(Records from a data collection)
┄┄┄┄┄┄

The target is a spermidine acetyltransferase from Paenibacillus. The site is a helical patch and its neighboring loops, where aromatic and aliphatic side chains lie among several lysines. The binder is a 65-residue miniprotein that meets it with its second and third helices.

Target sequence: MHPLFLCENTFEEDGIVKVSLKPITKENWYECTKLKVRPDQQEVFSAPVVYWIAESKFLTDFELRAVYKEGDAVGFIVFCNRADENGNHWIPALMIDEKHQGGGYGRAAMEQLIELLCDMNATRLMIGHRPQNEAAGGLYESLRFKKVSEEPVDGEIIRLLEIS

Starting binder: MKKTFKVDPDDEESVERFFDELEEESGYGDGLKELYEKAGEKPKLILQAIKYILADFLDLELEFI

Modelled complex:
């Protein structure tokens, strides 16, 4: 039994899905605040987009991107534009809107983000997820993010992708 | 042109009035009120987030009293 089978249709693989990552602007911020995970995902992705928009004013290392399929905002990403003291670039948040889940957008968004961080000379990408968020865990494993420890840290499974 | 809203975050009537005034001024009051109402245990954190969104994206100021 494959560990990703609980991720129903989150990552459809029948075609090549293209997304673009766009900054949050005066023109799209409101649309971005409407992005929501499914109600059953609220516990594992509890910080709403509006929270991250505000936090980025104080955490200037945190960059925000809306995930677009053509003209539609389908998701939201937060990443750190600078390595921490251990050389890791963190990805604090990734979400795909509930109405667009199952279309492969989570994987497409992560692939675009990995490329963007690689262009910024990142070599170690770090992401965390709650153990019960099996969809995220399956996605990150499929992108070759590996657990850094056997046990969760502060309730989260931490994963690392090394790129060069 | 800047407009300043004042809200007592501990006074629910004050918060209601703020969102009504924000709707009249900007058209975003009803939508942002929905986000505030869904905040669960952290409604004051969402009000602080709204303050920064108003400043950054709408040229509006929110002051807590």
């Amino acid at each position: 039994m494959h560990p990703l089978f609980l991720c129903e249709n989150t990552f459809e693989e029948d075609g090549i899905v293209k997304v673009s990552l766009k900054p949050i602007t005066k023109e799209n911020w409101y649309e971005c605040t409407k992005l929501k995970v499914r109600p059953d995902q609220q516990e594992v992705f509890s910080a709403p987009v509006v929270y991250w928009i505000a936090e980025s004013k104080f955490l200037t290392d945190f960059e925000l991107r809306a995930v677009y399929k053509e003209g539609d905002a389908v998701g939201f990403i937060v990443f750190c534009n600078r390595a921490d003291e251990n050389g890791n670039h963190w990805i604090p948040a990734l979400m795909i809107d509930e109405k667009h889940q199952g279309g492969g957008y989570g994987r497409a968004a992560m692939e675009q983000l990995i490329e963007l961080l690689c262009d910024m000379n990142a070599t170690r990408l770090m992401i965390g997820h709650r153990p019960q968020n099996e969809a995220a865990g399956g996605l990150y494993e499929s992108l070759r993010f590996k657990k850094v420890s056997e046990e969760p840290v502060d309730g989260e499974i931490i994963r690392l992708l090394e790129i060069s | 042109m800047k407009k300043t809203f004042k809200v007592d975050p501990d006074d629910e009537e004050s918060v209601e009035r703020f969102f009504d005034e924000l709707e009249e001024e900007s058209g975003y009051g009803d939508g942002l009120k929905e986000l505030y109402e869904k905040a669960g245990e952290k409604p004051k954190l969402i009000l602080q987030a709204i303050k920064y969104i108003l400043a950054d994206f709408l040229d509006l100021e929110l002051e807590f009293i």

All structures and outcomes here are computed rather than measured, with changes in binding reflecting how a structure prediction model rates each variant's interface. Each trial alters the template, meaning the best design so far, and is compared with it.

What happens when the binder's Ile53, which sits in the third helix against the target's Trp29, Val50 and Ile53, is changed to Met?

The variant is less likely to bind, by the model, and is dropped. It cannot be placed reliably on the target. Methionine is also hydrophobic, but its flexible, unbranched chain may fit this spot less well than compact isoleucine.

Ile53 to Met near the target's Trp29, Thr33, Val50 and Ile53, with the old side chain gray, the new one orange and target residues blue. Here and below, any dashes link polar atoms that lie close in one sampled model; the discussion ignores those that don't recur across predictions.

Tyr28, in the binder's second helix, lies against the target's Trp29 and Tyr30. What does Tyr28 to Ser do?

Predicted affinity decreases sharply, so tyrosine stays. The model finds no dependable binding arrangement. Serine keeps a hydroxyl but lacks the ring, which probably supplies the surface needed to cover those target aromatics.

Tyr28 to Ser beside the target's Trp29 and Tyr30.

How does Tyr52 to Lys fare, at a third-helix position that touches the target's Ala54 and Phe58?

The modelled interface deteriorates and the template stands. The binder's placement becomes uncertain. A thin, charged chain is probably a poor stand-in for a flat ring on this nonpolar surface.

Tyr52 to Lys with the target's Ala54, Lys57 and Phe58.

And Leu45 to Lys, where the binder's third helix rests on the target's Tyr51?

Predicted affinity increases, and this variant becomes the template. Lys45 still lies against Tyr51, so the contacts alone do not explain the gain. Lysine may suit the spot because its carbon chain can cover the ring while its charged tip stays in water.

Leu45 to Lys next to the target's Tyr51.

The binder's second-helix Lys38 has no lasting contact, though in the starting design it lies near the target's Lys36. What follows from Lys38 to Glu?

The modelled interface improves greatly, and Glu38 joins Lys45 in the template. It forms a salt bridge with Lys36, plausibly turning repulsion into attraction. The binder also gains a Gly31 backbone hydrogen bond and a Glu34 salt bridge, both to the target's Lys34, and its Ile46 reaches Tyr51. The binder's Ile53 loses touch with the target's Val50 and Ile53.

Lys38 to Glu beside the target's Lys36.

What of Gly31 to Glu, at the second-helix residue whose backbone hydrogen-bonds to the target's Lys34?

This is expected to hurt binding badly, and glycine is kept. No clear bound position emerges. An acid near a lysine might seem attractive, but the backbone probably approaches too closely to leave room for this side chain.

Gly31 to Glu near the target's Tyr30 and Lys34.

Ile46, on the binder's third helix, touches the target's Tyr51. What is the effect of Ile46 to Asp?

┄┄┄┄┄┄

Your task for the entries above: copy exactly the span starting with the line with "Tyr28 to Ser beside" and going on through the line with "How does Tyr52", both lines included, and nothing else.

Tyr28 to Ser beside the target's Trp29 and Tyr30.

How does Tyr52 to Lys fare, at a third-helix position that touches the target's Ala54 and Phe58?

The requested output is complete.